11 Ekim 2011

Sevgili Wall Street İşgalcileri: Anarşistlerden mektup

Sevgili Wall Street İşgalcileri: Anarşistlerden mektup


7 Eylül'de Wall Street'in yanındaki bir parkın işgaliyle başlayan ve


sosyal eşitsizliklere karşı ülke çapında umumi alanlarda insanların

bir araya gelip eylem yaptıkları yeni bir hareket yayılıyor. Şimdi bu

fenomene dair kısaca tam bir analizi takdim edelim; bu arada, şu ana

kadar zuhur etmiş bazı sorunlara angaje olan işgal hareketine açık bir

mektubu okuyacaksınız.



Sevgili İşgalciler,

Anarşistlerden mektup



Destek ve dayanışma!

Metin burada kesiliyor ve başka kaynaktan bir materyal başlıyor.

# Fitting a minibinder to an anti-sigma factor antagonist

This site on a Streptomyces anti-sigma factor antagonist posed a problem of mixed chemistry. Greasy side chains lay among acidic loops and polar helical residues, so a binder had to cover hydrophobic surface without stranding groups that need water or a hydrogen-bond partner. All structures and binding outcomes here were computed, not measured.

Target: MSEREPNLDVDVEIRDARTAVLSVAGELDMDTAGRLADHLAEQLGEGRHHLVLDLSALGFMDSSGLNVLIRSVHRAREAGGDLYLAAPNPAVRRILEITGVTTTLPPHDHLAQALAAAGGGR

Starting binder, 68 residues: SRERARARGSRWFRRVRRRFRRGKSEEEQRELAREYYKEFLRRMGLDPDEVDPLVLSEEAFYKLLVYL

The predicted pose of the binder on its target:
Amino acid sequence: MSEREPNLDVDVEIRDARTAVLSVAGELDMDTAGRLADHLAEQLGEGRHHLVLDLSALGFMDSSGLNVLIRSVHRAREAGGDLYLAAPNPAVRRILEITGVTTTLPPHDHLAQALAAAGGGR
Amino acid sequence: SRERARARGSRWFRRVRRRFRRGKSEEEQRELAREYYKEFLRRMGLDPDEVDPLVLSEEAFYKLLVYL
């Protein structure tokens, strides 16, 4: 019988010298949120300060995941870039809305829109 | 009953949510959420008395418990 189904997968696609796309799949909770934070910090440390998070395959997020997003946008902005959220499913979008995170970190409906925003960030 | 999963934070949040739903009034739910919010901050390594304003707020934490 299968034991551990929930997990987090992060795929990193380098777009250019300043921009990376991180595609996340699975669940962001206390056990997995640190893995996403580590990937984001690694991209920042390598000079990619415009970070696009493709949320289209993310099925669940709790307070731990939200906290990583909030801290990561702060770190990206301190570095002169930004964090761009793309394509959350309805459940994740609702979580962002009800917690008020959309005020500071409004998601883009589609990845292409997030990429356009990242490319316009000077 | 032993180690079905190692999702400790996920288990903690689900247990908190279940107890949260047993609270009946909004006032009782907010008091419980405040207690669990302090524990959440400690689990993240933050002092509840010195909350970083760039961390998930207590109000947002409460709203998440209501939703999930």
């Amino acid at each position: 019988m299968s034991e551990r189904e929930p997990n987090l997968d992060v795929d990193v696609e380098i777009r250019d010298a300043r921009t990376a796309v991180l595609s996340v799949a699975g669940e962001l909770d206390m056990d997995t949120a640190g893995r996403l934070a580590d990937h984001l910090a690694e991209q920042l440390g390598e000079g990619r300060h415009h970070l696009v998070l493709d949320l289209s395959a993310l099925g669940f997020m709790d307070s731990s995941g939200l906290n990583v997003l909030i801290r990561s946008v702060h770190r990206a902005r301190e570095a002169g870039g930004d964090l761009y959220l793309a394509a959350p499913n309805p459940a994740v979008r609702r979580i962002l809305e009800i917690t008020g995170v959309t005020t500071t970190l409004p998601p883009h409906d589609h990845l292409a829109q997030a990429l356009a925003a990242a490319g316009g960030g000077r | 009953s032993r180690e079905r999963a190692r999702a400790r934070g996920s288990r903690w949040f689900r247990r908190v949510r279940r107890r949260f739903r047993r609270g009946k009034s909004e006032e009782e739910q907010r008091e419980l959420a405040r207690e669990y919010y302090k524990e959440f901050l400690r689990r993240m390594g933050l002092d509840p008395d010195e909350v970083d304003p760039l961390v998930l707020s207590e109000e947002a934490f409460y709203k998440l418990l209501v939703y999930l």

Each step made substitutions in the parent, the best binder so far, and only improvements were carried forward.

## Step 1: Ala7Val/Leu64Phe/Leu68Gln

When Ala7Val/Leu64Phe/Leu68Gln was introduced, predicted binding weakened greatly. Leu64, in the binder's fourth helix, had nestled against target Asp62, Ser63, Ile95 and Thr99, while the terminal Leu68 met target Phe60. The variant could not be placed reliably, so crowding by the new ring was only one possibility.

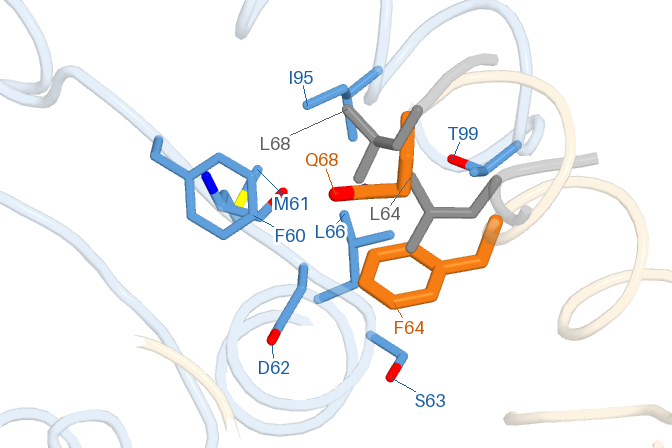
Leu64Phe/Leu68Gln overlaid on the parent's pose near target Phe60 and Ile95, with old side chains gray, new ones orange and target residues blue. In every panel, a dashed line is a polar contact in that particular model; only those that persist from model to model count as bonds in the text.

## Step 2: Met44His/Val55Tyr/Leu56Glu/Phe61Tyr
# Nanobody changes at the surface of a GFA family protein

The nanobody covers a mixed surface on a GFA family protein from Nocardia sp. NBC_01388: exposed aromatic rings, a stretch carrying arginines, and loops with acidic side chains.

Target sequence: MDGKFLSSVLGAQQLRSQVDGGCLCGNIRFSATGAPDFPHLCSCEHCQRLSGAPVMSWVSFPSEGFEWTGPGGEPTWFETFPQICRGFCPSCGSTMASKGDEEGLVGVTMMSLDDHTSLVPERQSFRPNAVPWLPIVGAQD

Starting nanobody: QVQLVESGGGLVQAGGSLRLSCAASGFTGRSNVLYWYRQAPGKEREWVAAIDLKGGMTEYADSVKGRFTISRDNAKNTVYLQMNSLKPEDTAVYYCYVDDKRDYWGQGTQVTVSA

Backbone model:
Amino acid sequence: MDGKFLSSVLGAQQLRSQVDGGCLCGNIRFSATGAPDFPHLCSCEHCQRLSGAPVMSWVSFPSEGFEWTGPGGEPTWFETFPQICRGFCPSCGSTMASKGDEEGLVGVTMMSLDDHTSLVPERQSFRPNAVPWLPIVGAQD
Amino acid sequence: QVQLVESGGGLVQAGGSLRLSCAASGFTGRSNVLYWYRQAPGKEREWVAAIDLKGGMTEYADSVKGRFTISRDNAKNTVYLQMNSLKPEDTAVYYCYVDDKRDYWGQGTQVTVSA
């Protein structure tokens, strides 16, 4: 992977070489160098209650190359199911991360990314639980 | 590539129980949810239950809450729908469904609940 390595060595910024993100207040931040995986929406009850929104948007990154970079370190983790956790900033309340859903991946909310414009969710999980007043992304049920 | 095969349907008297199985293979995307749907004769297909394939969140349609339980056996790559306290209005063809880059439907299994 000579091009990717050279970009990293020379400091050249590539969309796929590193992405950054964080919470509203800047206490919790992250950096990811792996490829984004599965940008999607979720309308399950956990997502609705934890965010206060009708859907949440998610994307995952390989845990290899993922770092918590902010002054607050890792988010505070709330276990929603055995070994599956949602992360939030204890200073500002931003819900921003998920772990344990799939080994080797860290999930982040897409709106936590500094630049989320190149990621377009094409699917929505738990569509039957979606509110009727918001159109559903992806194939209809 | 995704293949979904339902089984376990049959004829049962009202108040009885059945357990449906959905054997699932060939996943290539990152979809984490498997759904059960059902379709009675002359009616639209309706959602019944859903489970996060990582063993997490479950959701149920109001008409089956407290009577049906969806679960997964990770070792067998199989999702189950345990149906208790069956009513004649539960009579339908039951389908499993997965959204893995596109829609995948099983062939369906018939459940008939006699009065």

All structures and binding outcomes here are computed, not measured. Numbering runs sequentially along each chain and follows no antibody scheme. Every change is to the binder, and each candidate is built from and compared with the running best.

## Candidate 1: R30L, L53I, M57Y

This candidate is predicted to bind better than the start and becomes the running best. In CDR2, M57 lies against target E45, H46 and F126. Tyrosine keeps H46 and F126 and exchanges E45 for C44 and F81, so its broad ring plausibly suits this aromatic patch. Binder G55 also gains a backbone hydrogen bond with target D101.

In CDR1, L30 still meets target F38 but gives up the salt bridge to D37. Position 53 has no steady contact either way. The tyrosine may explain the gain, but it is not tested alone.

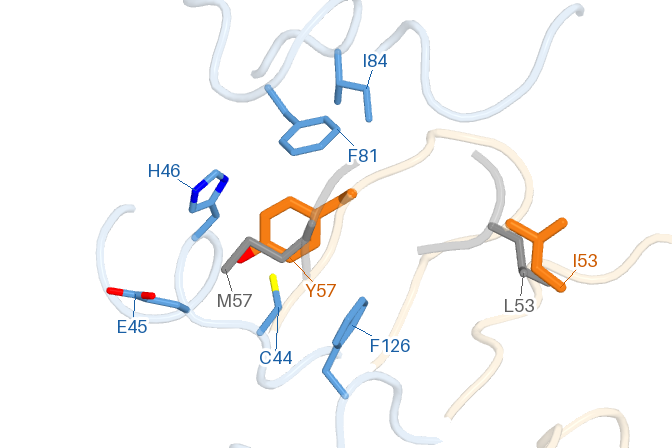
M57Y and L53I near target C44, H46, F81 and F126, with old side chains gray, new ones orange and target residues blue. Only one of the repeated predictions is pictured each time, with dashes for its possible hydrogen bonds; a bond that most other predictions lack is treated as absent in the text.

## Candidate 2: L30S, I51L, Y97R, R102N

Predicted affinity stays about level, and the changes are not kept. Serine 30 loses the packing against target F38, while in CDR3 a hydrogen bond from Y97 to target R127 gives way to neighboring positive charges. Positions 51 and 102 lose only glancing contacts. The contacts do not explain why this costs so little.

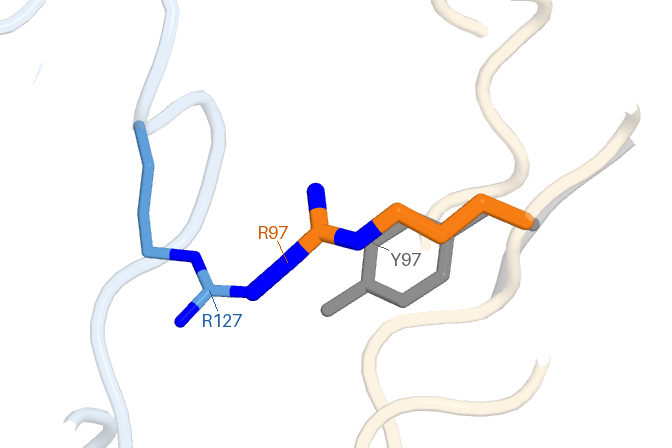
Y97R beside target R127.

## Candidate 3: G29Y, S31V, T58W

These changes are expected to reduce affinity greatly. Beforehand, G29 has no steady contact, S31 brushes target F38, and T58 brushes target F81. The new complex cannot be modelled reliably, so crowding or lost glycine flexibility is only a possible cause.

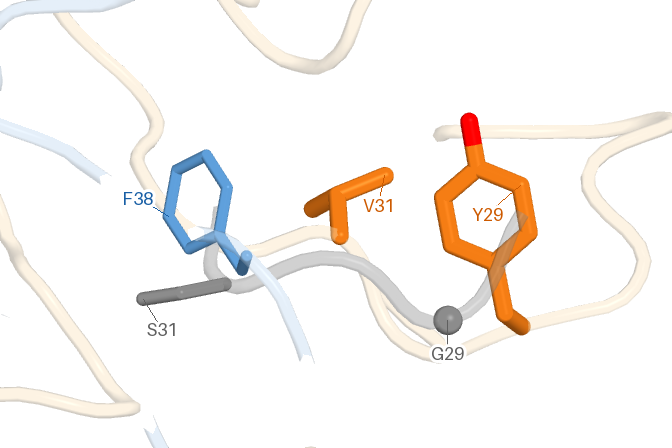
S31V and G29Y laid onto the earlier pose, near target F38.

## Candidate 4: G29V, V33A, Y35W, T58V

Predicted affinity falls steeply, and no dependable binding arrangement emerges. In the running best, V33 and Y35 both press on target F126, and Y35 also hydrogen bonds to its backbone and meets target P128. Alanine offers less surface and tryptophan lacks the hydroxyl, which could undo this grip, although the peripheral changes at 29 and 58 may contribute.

Ülke çapında Wall Street'te ve başka yerlerde

zuhur eden işgal eylemlerinden esinlendik. Nihayetinde, insanlar

yeniden sokaklara çıktılar! Bu eylemlerin etrafındaki canlılık bu

ülkedeki protesto ve direnişi canlandırma potansiyeline sahip. Bu

işgallerin hem sayıda hem de özde artacağına inanıyoruz ve buna

katkıda bulunmak için en iyisini yapacağız.



Neden bizi dinlemelisiniz? Kısaca, çünkü biz bu işlerle uzun zamandır

meşgulüz. kapitalizme karşı mücadele, işgal örgütlenmelerinde ve

konsensüsle karar alma işlerinde on yıllarımızı harcadık. Eğer bu yeni

hareket öncekilerin hatalarından ders çıkarmıyorsa, aynılarını

tekrarlama riskine girmiş bulunuruz. Burada bazı zor kazanılmış bazı

dersleri özetleyeceğiz.



İşgal yeni değildir. Üzerinde bulunduğumuz ülke çoktan işgal edilmiş

bir topraktır. Amerika Birleşik Devletleri, yüzyıllarca süren kölelik

ve sömürüyü geçersek yerli halkların imhası ve topraklarının

sömürgeleştirilmesiyle kurulmuştur. Bir karşı-işgalin anlamlı

olabilmesi için, tarihten başlamamız gerekmektedir. Daha da iyisi,

hareket bugünkü küreselleşme karşıtı hareketlere kadar çeşitli işçi ve

savaş karşıtı hareketlerden yerli öz-savunmalarına uzanan direniş

tarihini de kucaklamalıdır.



"99%" sosyal gövdede tek değil, çoktur. Bazı işgalciler "99%"u homojen

bir kitle olarak karakterize ettiği bir anlatıyı kullanıyorlar.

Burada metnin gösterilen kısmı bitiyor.